■ **Dataset excerpts**:
================================
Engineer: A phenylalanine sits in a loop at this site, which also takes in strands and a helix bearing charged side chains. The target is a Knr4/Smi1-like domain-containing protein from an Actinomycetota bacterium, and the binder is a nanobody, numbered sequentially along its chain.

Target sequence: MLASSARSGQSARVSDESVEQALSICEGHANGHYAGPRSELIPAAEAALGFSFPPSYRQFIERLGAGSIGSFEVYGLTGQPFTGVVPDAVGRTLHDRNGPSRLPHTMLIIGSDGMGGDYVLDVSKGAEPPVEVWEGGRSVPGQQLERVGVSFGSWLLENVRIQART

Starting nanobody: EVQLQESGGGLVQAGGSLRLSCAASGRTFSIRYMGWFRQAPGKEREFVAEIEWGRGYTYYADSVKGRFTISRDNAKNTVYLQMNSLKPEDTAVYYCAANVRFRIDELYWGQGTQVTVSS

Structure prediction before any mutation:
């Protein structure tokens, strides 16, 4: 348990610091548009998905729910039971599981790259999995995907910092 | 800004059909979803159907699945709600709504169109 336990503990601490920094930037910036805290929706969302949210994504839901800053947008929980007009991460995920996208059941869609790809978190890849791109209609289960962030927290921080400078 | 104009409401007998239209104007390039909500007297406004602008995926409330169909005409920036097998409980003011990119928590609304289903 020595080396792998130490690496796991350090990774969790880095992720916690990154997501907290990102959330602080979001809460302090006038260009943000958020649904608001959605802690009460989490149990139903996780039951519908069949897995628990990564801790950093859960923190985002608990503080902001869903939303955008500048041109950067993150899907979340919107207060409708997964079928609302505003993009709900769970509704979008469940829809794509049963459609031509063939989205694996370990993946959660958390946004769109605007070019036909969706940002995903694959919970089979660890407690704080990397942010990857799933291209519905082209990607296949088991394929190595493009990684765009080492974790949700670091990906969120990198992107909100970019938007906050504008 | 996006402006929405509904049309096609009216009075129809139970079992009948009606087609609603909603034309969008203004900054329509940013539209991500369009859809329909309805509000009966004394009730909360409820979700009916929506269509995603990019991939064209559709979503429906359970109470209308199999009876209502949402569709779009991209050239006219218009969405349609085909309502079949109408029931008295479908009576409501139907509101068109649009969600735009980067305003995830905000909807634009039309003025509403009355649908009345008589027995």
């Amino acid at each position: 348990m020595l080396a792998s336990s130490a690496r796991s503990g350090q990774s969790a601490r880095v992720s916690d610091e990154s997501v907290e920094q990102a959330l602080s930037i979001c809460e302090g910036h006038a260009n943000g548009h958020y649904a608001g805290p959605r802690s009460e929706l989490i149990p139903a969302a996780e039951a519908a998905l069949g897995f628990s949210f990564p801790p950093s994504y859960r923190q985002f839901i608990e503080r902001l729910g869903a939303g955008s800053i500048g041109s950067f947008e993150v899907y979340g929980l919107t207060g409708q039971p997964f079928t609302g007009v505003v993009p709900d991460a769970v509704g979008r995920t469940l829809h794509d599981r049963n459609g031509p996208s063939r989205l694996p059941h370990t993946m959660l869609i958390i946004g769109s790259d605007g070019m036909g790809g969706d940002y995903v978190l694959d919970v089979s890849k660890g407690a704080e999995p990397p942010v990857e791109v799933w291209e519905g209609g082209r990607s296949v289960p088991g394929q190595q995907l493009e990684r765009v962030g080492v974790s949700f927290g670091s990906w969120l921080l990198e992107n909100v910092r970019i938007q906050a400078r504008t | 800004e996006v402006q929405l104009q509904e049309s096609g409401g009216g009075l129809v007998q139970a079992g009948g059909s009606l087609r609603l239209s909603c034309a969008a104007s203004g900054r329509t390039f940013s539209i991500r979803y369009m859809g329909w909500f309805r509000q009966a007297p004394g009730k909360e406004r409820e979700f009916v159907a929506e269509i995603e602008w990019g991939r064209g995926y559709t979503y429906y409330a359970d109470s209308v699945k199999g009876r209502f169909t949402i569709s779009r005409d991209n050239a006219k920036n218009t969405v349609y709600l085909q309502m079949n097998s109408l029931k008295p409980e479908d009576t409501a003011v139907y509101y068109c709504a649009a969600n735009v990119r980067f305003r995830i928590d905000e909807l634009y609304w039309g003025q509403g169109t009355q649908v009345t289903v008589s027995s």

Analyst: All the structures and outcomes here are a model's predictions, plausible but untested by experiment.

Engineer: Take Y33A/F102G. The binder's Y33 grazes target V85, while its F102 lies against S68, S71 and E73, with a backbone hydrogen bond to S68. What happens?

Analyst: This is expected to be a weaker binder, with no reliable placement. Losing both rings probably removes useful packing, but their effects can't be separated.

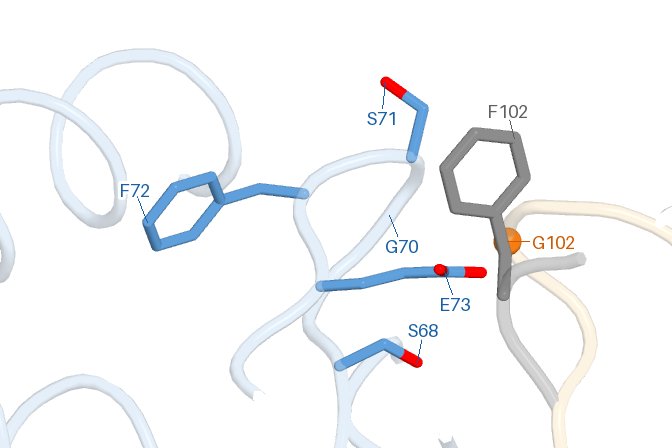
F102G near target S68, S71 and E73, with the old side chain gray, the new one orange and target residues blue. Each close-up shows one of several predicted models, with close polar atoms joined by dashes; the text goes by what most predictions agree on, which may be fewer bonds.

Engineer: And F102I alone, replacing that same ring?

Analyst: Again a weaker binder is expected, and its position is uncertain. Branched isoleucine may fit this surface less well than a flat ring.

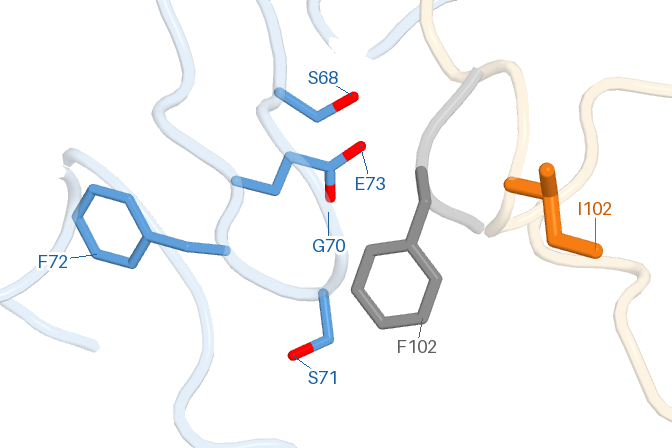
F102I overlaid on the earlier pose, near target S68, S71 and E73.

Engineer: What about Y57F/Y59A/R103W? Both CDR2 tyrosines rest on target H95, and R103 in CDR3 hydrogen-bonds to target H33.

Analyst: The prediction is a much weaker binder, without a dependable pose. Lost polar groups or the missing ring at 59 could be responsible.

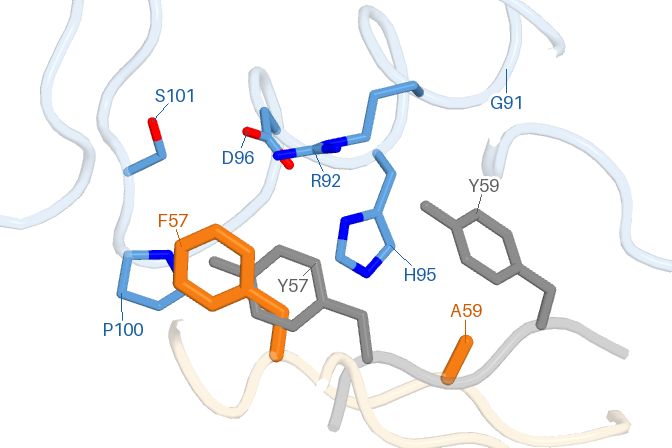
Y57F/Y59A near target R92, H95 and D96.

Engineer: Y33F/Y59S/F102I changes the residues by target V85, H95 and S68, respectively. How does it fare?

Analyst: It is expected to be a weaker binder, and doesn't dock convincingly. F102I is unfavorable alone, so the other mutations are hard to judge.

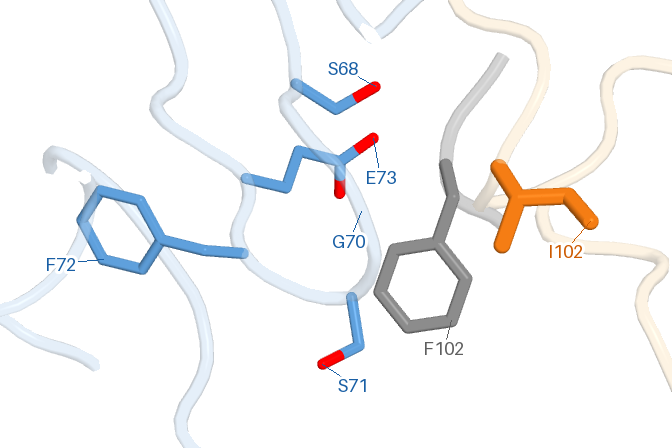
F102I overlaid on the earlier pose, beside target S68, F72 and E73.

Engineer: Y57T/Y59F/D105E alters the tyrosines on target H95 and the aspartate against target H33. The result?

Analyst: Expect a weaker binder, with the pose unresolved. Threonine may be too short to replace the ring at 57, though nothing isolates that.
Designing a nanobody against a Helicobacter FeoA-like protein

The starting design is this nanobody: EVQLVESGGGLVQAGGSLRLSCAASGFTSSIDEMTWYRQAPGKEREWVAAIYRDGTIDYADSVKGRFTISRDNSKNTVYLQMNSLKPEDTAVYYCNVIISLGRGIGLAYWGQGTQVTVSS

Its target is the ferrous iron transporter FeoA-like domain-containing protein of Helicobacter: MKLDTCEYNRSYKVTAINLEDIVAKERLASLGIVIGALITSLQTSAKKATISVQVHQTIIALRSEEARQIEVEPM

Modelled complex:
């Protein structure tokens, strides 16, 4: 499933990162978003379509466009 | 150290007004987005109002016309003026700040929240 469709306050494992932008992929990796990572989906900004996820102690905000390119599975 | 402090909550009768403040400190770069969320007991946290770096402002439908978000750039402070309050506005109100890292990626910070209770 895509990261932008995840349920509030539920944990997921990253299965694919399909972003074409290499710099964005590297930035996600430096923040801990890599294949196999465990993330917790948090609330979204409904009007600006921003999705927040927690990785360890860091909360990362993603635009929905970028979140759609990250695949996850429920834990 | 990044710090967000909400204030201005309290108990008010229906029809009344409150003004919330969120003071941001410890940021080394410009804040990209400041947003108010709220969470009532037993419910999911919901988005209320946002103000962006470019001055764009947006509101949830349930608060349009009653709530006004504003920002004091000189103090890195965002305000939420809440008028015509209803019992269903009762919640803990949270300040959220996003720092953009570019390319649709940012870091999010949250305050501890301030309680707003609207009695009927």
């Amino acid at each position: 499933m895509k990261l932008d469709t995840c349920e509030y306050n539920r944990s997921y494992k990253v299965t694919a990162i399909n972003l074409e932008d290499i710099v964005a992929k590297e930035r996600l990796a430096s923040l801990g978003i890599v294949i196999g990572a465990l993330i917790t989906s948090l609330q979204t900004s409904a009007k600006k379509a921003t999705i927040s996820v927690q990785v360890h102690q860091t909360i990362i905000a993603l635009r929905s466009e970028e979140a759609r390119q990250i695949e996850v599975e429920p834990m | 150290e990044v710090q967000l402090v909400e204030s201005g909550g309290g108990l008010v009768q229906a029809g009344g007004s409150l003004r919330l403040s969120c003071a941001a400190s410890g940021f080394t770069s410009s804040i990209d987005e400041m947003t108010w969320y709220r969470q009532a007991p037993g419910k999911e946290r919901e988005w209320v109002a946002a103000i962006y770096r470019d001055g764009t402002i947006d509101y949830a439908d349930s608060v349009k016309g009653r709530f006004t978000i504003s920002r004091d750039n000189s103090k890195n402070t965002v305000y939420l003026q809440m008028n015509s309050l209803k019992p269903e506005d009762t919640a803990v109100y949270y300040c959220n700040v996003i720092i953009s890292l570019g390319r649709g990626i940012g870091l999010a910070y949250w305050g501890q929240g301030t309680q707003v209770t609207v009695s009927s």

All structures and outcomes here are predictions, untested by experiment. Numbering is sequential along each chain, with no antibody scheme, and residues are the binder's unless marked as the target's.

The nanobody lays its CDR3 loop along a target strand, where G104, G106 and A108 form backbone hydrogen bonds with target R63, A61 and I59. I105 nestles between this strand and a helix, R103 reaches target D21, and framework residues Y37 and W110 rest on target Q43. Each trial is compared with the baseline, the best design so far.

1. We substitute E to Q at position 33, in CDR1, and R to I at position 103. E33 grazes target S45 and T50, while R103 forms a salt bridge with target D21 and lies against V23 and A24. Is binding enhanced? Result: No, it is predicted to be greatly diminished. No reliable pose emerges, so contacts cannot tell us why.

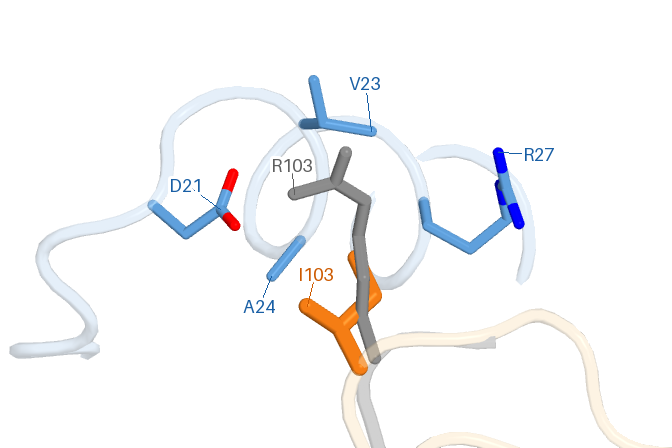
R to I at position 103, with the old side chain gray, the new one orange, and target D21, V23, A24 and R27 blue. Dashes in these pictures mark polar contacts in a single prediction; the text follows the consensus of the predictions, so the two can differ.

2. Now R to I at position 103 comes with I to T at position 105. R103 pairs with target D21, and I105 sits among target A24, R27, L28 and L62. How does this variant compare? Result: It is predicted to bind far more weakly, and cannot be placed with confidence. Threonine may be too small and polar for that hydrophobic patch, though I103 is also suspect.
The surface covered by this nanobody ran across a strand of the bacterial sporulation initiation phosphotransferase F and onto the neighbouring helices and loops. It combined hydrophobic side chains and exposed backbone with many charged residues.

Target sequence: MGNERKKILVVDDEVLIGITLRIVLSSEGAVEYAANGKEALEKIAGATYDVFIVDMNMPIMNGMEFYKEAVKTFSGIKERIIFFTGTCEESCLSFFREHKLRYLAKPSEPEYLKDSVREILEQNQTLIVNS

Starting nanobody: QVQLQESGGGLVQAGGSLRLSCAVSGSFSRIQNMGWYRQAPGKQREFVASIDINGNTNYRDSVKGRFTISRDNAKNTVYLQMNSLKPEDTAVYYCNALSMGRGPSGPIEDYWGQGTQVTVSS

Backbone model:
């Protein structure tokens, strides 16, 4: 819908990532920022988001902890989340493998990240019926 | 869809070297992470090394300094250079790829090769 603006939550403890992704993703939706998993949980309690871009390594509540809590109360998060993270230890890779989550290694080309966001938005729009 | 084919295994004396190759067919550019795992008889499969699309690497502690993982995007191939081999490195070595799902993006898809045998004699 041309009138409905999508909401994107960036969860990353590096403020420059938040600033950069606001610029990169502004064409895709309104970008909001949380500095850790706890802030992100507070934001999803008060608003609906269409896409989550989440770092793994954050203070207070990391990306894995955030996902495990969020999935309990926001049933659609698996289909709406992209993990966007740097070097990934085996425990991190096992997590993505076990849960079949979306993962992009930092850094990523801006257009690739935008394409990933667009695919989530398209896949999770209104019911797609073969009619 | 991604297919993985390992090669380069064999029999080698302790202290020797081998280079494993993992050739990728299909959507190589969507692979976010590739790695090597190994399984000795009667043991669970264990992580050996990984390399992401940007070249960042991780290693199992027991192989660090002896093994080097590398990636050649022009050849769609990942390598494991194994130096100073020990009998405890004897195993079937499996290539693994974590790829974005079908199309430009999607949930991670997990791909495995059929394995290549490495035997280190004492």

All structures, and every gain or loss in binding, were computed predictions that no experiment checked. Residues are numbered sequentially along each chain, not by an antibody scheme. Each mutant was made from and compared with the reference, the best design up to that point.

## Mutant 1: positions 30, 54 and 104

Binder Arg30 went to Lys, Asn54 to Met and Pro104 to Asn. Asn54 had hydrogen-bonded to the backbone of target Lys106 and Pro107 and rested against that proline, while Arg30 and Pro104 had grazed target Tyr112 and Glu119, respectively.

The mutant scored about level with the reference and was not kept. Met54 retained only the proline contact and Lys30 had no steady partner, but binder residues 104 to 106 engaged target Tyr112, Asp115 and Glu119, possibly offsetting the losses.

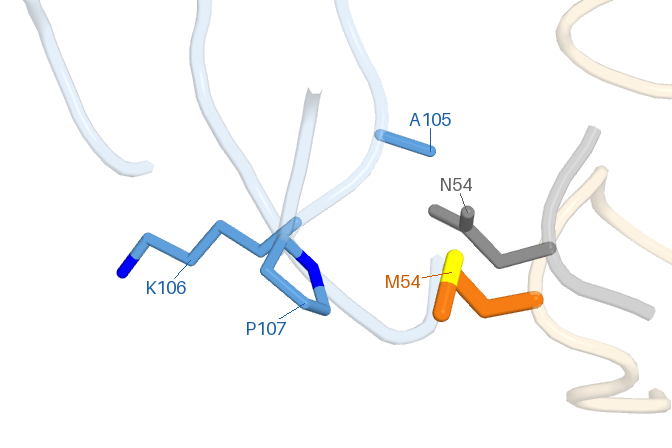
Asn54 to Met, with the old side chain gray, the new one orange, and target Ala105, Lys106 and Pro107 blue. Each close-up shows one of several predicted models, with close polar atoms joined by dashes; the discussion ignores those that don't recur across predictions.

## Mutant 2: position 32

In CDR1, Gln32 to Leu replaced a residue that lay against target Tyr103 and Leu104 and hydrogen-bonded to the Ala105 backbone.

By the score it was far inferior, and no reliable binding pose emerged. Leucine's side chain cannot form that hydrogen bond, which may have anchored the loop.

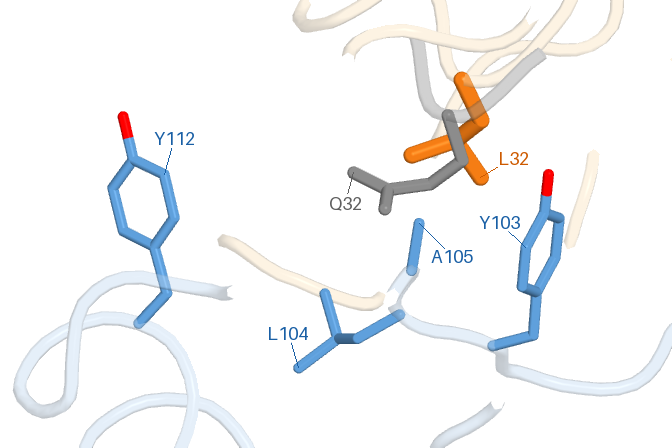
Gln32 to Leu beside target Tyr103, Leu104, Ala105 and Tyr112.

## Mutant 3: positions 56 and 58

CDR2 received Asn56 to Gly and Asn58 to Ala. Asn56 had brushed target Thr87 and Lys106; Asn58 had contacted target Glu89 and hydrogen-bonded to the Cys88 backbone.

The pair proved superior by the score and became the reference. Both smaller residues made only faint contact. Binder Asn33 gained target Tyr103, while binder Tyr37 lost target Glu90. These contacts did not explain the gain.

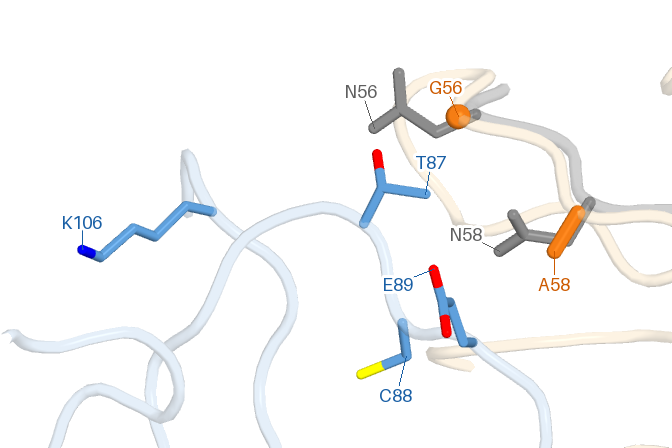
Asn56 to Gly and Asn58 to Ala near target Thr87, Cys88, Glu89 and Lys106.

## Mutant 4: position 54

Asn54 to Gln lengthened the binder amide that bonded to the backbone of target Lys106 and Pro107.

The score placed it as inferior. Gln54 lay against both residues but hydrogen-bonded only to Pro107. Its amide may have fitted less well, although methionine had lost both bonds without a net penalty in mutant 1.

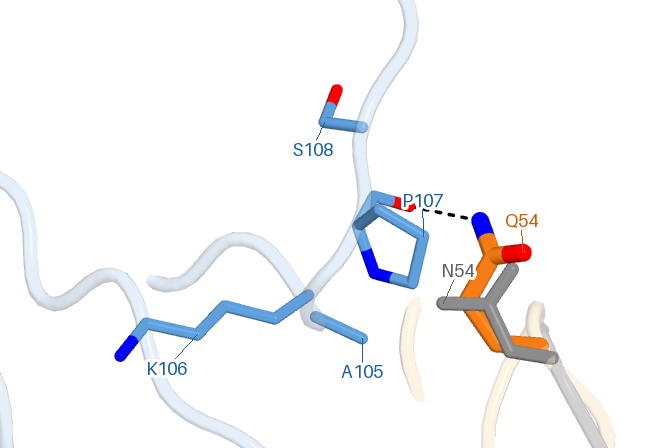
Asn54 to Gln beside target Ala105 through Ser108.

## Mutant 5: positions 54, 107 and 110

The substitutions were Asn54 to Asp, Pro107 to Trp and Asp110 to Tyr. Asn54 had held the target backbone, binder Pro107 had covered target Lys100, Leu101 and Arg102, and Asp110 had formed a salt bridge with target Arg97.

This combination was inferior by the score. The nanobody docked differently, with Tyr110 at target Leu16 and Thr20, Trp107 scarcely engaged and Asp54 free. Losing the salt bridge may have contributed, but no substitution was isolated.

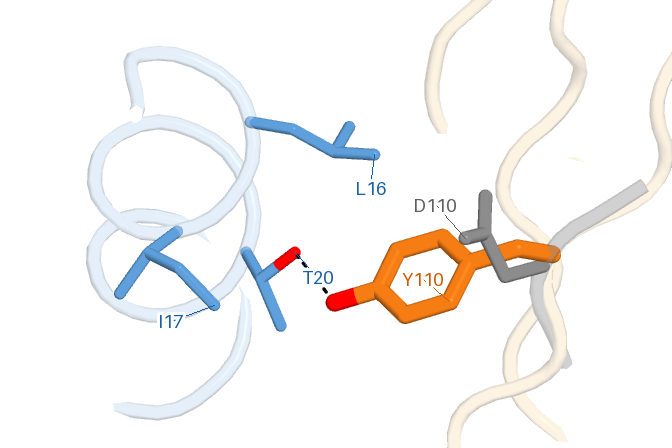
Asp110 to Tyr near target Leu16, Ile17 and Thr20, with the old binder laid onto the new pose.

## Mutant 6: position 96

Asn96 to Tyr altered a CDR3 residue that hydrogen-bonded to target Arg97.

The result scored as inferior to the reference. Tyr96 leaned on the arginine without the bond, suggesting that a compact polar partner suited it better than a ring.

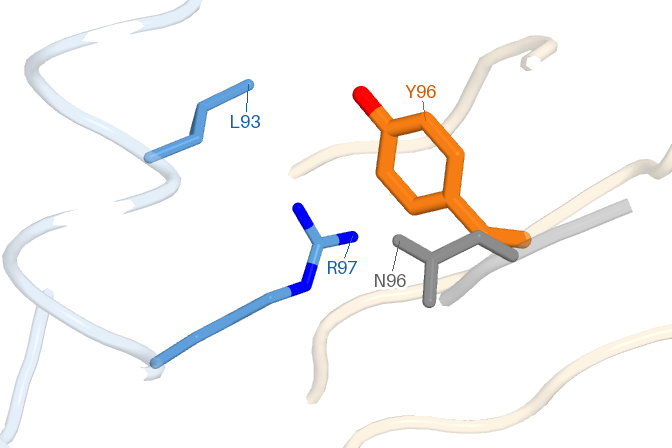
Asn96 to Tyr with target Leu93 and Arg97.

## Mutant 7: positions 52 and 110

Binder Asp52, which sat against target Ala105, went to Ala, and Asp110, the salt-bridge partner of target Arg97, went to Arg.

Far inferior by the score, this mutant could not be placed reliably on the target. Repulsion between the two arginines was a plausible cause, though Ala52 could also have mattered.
================================
■ **Exercise brief**: What are the lines above from the one with "All structures and" to the one with "The surface covered", both included? Reproduce them exactly, without pictures.

■ **Expected answer**:
All structures and outcomes here are predictions, untested by experiment. Numbering is sequential along each chain, with no antibody scheme, and residues are the binder's unless marked as the target's.

The nanobody lays its CDR3 loop along a target strand, where G104, G106 and A108 form backbone hydrogen bonds with target R63, A61 and I59. I105 nestles between this strand and a helix, R103 reaches target D21, and framework residues Y37 and W110 rest on target Q43. Each trial is compared with the baseline, the best design so far.

1. We substitute E to Q at position 33, in CDR1, and R to I at position 103. E33 grazes target S45 and T50, while R103 forms a salt bridge with target D21 and lies against V23 and A24. Is binding enhanced? Result: No, it is predicted to be greatly diminished. No reliable pose emerges, so contacts cannot tell us why.

R to I at position 103, with the old side chain gray, the new one orange, and target D21, V23, A24 and R27 blue. Dashes in these pictures mark polar contacts in a single prediction; the text follows the consensus of the predictions, so the two can differ.

2. Now R to I at position 103 comes with I to T at position 105. R103 pairs with target D21, and I105 sits among target A24, R27, L28 and L62. How does this variant compare? Result: It is predicted to bind far more weakly, and cannot be placed with confidence. Threonine may be too small and polar for that hydrophobic patch, though I103 is also suspect.
The surface covered by this nanobody ran across a strand of the bacterial sporulation initiation phosphotransferase F and onto the neighbouring helices and loops. It combined hydrophobic side chains and exposed backbone with many charged residues.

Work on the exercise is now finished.